Environment scheduling
When you start a task without specifying an environment, Grackle's dispatch phase automatically assigns it to an available environment based on:
- Concurrency limits — each environment has a maximum number of concurrent sessions
- Environment resolution — the task inherits its workspace's linked environment, or Grackle picks the best available one
- Queue management — tasks wait in a dispatch queue until an environment slot opens
This means at Level 3+, you can just create and start tasks without worrying about which environment runs them.
Personas for specialization
Different tasks benefit from different agent configurations. Use personas to specialize:
| Persona | Purpose |
|---|---|
| Orchestrator | Decomposes work, coordinates agents |
| Engineer | Implements features, writes code |
| Reviewer | Reviews code, posts findings, doesn't modify files |
| Researcher | Explores codebase, documents patterns, reads only |
Each persona can have different runtimes, models, system prompts, and tool access. A reviewer persona might use disallowedTools to block write operations, while an engineer gets full access.
Findings as coordination
Findings are the main mechanism for inter-agent knowledge sharing. Key patterns:
- Seed findings — Post architectural decisions and constraints before starting agents
- Discovery findings — Agents post observations as they work (bugs, patterns, dependencies)

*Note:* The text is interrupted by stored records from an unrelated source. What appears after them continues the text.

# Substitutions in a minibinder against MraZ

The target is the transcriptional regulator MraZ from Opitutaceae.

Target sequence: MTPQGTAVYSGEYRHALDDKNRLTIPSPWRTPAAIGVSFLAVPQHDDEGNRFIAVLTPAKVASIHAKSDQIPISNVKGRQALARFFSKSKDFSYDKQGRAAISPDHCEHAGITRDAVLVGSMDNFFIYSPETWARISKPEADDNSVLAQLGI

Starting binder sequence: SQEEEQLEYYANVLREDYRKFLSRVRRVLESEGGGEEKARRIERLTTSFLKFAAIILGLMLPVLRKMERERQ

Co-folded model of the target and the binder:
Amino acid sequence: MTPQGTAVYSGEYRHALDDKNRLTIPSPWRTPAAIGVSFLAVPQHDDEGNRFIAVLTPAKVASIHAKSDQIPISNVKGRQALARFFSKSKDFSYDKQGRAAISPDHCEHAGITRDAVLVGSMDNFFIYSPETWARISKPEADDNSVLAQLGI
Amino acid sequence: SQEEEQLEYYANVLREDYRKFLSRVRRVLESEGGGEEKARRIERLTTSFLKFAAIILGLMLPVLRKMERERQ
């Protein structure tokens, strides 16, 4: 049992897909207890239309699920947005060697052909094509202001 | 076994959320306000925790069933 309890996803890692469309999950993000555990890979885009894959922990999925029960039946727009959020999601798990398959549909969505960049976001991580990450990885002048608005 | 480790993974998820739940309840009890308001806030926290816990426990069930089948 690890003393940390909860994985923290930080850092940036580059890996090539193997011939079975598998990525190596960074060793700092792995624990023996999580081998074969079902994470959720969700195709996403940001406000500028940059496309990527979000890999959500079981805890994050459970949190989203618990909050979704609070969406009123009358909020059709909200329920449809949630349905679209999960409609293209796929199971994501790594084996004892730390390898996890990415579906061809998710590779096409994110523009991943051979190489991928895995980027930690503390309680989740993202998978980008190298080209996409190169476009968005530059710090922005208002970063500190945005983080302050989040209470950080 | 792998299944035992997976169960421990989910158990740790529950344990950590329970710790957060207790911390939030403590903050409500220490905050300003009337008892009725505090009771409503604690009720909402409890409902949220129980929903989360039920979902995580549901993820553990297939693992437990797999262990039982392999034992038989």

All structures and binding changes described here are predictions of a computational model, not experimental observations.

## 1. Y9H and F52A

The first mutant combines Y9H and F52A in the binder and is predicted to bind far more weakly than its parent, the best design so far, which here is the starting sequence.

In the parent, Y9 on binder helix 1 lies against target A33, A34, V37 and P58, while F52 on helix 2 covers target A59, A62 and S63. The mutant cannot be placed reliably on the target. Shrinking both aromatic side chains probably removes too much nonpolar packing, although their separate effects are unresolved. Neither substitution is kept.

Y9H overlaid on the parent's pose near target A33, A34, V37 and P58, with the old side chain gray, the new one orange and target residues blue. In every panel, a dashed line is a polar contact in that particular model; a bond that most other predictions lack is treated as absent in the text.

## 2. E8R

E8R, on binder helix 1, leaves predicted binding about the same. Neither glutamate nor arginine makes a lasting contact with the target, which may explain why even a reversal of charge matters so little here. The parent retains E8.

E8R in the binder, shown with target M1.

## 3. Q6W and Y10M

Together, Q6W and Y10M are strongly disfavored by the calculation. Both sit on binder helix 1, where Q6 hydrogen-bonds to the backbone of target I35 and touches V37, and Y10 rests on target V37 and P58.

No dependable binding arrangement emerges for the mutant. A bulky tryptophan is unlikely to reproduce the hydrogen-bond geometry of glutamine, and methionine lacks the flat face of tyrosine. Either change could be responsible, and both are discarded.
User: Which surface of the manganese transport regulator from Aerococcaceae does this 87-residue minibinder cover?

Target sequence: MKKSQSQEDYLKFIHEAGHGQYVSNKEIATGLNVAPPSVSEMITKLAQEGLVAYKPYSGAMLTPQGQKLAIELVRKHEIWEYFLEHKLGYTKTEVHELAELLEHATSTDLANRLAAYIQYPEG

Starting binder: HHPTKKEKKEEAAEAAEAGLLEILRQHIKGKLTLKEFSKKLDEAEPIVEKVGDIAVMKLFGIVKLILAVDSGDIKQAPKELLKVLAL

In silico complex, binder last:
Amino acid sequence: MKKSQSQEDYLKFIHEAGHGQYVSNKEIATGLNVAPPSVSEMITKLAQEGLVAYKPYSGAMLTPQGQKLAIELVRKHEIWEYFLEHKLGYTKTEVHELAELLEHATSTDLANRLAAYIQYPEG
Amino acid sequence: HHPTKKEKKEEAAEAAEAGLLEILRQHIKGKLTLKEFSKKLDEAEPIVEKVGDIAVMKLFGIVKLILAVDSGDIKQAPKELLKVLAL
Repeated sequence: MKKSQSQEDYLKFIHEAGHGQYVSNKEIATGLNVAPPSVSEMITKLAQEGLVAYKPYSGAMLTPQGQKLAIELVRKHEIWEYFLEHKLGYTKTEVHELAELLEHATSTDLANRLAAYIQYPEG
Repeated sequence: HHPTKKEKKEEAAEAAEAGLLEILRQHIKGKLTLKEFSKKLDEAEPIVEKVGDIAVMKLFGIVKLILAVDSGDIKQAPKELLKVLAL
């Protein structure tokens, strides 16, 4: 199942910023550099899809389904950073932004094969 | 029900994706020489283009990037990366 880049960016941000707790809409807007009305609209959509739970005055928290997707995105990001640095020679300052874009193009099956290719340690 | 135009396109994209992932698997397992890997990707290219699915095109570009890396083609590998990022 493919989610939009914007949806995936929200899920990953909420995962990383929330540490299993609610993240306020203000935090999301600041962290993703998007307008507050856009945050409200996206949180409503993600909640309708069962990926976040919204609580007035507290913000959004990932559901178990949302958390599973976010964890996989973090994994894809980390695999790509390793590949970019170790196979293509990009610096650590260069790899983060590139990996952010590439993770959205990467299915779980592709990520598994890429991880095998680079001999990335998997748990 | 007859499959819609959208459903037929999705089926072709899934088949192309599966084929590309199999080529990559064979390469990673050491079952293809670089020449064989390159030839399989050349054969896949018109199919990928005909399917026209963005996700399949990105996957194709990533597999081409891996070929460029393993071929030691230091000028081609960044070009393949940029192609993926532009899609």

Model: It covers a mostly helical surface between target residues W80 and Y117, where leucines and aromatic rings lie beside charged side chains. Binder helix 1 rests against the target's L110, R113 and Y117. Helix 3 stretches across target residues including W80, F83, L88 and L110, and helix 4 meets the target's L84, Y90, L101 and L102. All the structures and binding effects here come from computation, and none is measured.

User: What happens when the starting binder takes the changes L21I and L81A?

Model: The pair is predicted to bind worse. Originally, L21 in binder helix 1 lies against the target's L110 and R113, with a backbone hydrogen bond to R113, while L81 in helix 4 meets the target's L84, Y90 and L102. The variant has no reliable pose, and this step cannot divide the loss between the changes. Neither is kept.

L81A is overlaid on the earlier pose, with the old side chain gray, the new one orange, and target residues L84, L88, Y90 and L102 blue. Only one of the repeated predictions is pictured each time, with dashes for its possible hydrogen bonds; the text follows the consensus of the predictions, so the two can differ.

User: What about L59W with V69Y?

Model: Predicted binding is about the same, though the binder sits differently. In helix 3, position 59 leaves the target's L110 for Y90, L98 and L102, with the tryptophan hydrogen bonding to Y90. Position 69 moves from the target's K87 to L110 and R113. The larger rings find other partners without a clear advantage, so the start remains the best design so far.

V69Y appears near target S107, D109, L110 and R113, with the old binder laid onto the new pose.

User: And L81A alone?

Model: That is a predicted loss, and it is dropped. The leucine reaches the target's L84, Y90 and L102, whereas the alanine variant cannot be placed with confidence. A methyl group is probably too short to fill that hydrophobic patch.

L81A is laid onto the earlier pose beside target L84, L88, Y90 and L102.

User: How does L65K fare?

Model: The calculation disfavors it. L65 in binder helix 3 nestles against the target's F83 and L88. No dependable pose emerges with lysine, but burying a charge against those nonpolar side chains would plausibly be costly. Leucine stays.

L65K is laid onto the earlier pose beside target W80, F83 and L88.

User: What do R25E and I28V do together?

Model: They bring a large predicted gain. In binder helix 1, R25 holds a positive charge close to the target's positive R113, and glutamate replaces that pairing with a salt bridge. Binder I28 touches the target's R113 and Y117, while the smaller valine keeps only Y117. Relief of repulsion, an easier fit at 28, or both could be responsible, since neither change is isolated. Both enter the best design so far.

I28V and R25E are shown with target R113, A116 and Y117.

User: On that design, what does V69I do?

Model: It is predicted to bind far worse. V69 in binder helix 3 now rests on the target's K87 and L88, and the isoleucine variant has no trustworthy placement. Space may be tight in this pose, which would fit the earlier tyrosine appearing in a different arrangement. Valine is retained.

- Decision findings — Record design choices so other agents know why something was done
Every agent that starts a task automatically receives recent findings in its system context, so it starts with the collective knowledge of all agents that came before it.
Tips
- Start simple. Use Level 1-2 for a while before introducing orchestration.
- Limit decomposition depth. Deep task trees add coordination overhead. 2-3 levels is usually enough.
- Use findings liberally. They're cheap and solve most coordination problems.
- Review intermediate results. Don't let an orchestrator run unsupervised on critical work.
- Match environments to workload. Use Docker for isolation, local for speed, Codespaces for team access.